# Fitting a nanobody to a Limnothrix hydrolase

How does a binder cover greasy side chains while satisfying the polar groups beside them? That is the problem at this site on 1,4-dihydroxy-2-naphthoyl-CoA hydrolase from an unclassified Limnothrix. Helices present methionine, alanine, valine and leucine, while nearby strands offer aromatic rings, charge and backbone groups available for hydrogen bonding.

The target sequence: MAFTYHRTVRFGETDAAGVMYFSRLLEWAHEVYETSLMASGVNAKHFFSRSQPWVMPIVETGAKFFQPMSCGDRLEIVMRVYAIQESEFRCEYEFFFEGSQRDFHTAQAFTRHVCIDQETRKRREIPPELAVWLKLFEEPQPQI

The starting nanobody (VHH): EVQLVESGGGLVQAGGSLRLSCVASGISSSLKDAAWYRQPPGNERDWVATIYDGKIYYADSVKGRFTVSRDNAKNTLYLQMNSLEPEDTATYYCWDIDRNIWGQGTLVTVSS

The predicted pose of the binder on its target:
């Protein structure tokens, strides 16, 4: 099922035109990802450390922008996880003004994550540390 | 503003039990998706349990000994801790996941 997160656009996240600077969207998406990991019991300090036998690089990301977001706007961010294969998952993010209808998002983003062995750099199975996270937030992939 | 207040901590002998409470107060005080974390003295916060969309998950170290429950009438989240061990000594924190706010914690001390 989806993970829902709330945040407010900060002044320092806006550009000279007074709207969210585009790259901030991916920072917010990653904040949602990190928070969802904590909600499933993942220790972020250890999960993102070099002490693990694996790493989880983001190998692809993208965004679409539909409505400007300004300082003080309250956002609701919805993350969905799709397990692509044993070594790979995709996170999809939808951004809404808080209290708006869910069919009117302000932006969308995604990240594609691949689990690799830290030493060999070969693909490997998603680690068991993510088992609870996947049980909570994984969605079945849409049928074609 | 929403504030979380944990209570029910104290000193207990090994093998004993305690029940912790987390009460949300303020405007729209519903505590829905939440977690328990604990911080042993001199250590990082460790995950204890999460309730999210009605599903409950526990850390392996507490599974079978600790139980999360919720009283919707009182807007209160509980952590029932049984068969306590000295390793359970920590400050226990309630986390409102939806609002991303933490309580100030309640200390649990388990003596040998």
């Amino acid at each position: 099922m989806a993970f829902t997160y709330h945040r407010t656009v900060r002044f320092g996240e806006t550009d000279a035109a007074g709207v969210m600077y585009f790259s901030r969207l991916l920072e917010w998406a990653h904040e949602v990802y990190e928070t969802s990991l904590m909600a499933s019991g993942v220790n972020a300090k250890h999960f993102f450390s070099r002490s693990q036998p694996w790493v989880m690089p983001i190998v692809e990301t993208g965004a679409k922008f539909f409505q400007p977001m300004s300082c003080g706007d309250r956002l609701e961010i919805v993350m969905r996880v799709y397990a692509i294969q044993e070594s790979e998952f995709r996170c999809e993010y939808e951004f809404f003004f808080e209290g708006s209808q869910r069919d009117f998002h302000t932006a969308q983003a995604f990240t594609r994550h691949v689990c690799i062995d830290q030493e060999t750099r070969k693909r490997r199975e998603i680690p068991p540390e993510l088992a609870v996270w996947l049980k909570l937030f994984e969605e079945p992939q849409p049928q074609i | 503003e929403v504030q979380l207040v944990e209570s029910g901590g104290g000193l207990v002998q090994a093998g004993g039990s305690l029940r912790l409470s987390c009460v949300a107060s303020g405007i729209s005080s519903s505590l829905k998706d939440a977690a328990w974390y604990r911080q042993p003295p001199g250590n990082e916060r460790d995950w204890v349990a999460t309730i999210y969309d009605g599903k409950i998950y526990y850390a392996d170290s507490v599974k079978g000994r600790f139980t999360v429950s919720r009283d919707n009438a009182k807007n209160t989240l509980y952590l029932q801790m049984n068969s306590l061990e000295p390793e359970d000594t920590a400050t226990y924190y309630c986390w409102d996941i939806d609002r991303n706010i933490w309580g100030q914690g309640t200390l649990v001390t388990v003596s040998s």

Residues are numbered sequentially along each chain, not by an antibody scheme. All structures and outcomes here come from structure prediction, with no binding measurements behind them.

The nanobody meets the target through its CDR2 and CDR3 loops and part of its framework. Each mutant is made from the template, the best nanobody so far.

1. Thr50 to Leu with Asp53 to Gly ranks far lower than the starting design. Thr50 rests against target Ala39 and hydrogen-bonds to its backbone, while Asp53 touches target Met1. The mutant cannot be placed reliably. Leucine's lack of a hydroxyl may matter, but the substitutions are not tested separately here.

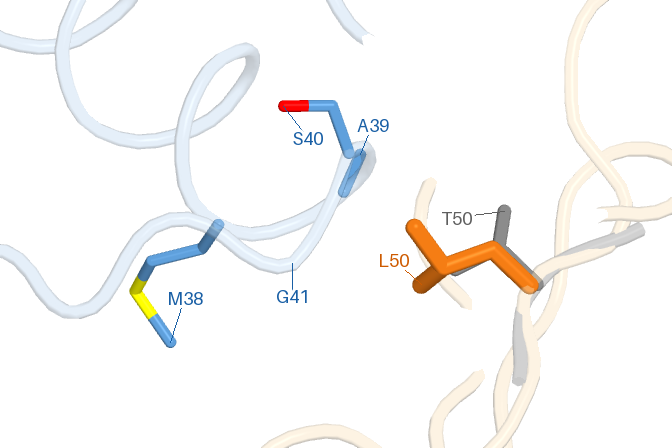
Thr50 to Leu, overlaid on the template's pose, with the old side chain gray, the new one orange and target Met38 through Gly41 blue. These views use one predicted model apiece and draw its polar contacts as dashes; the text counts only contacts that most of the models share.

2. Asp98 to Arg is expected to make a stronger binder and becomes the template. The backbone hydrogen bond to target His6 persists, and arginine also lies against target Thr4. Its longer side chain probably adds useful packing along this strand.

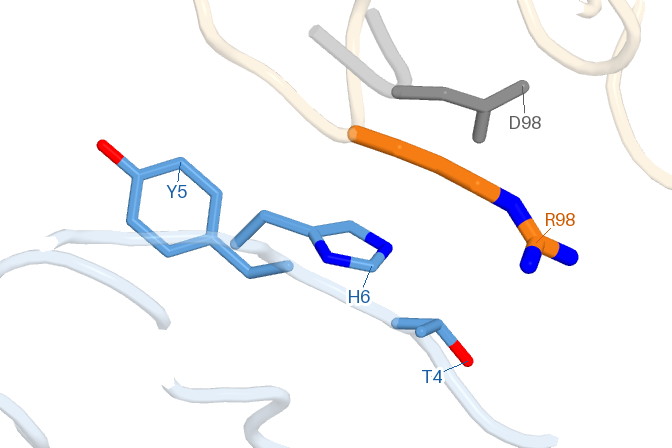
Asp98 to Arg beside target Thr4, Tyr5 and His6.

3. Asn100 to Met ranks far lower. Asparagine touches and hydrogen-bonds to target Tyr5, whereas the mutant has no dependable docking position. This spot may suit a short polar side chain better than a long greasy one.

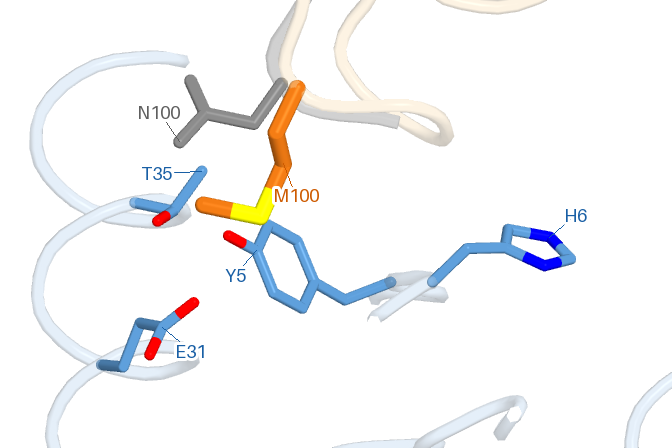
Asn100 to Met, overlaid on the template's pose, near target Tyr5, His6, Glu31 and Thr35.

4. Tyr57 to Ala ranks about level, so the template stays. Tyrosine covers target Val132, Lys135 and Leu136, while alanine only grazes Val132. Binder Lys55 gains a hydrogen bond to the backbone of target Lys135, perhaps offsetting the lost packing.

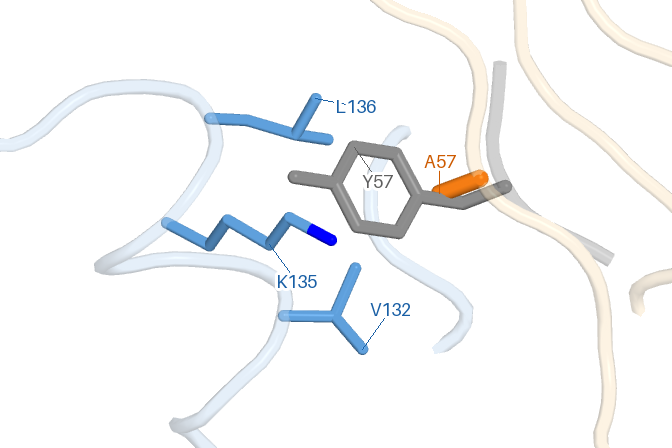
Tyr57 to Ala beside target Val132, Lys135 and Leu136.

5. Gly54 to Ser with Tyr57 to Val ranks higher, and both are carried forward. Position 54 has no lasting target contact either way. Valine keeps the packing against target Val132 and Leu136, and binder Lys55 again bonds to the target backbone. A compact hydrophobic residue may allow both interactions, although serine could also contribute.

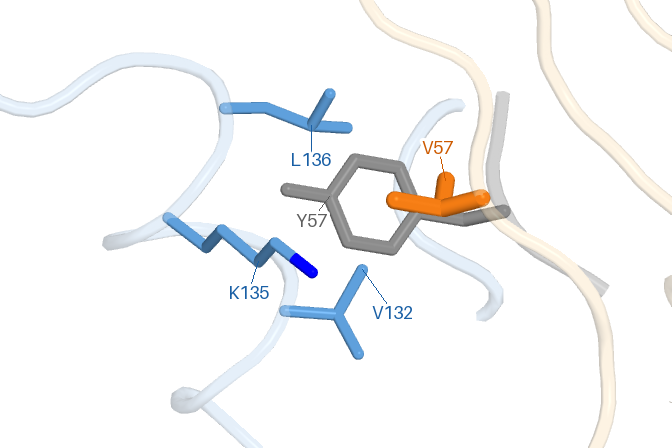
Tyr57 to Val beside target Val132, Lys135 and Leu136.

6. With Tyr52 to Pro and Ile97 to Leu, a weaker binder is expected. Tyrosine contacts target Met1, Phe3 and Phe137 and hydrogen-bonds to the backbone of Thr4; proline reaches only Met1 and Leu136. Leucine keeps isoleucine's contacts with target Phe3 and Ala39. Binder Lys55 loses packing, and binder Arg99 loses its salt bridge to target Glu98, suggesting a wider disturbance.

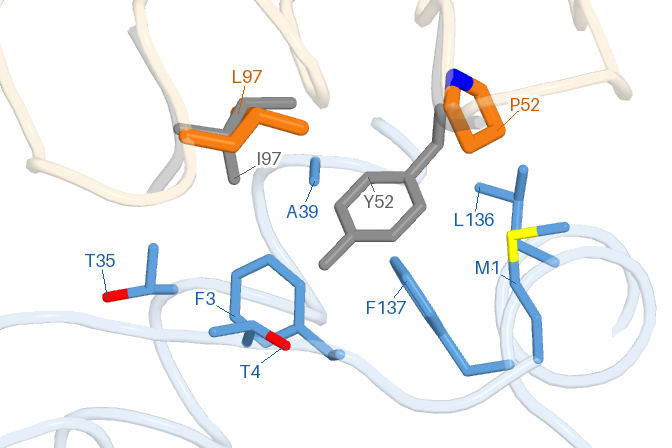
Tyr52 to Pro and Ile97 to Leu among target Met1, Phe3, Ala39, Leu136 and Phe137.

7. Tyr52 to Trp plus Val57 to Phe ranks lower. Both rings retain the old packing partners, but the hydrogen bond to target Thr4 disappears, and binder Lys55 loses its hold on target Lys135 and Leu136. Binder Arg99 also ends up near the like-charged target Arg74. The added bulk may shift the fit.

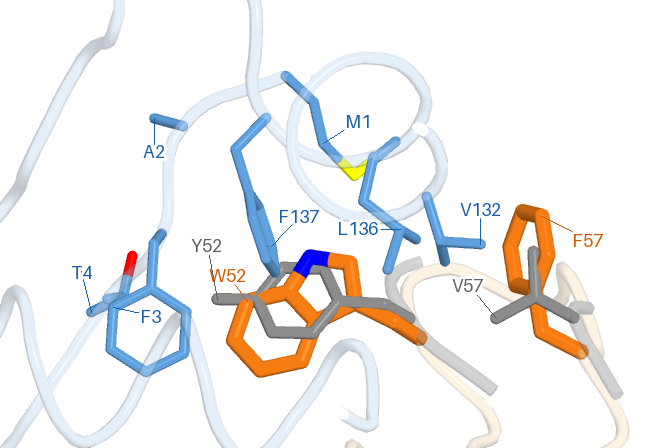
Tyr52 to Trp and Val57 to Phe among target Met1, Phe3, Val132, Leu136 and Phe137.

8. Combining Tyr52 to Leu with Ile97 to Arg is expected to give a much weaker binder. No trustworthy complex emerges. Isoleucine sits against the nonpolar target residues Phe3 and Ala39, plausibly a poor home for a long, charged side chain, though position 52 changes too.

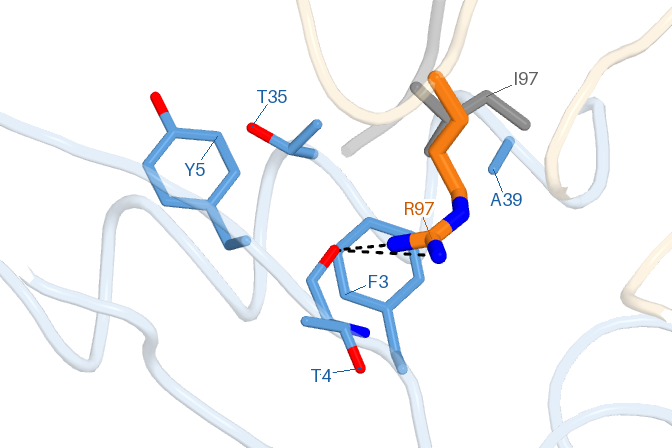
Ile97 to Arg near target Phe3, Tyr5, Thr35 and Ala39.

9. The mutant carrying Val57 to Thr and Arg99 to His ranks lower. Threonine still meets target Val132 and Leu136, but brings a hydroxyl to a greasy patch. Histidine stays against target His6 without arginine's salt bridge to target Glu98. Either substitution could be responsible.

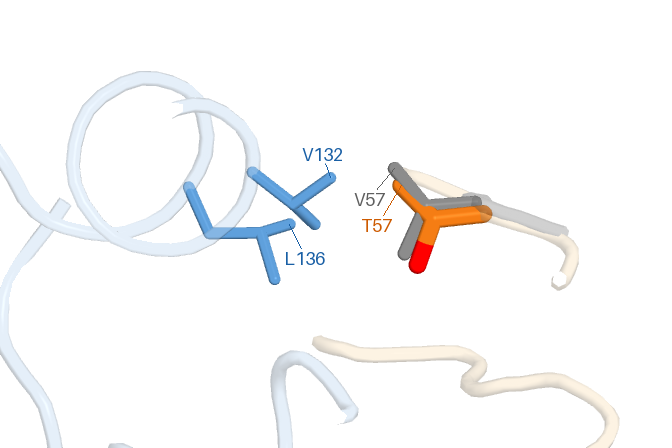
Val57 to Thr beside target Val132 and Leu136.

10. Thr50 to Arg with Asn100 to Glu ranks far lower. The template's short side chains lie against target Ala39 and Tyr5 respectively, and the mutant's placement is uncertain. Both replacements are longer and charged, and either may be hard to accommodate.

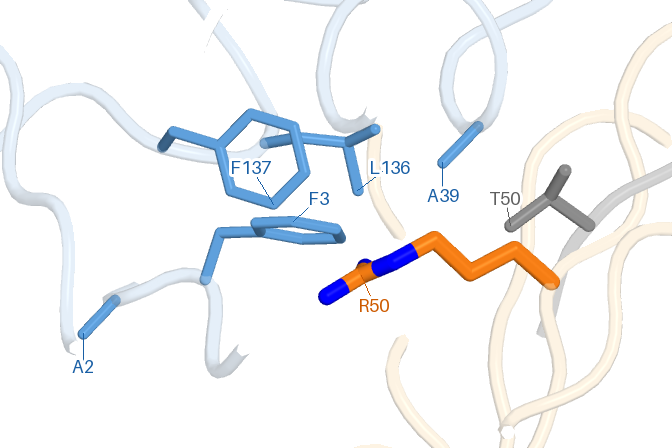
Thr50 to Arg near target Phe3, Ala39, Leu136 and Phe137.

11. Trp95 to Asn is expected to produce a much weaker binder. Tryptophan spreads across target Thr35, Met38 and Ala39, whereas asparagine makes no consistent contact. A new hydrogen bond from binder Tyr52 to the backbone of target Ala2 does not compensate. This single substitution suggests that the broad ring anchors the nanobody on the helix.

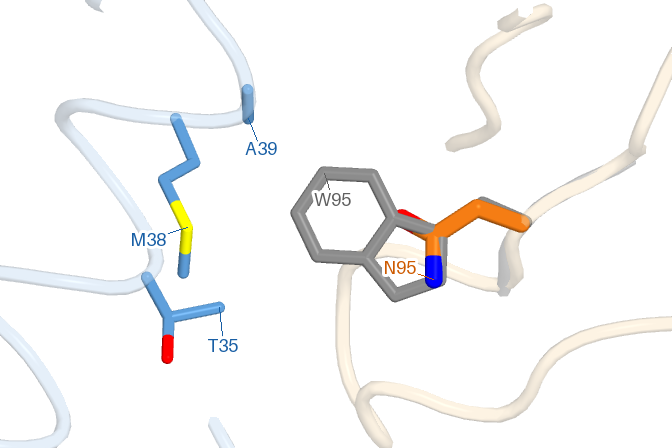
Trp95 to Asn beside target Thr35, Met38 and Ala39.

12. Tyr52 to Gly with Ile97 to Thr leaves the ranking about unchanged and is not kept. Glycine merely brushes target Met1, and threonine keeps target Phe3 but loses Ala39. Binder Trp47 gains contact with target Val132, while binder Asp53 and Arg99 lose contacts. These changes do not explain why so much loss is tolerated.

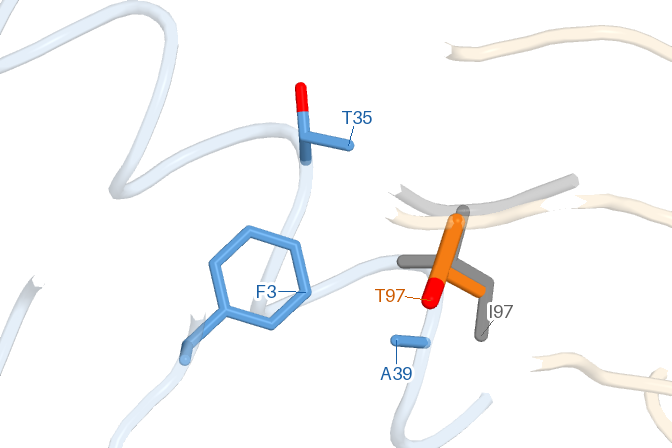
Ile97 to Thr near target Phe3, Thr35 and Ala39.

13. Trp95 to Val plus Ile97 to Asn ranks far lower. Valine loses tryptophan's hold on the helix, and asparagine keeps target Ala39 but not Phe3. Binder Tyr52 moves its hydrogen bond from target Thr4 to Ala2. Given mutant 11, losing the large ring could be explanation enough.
■ ■ ■
What is needed is every line from the one with "Thr50 to Arg near" to the final line of the listing above, set down exactly and with the pictures left out.

Thr50 to Arg near target Phe3, Ala39, Leu136 and Phe137.

11. Trp95 to Asn is expected to produce a much weaker binder. Tryptophan spreads across target Thr35, Met38 and Ala39, whereas asparagine makes no consistent contact. A new hydrogen bond from binder Tyr52 to the backbone of target Ala2 does not compensate. This single substitution suggests that the broad ring anchors the nanobody on the helix.

Trp95 to Asn beside target Thr35, Met38 and Ala39.

12. Tyr52 to Gly with Ile97 to Thr leaves the ranking about unchanged and is not kept. Glycine merely brushes target Met1, and threonine keeps target Phe3 but loses Ala39. Binder Trp47 gains contact with target Val132, while binder Asp53 and Arg99 lose contacts. These changes do not explain why so much loss is tolerated.

Ile97 to Thr near target Phe3, Thr35 and Ala39.

13. Trp95 to Val plus Ile97 to Asn ranks far lower. Valine loses tryptophan's hold on the helix, and asparagine keeps target Ala39 but not Phe3. Binder Tyr52 moves its hydrogen bond from target Thr4 to Ala2. Given mutant 11, losing the large ring could be explanation enough.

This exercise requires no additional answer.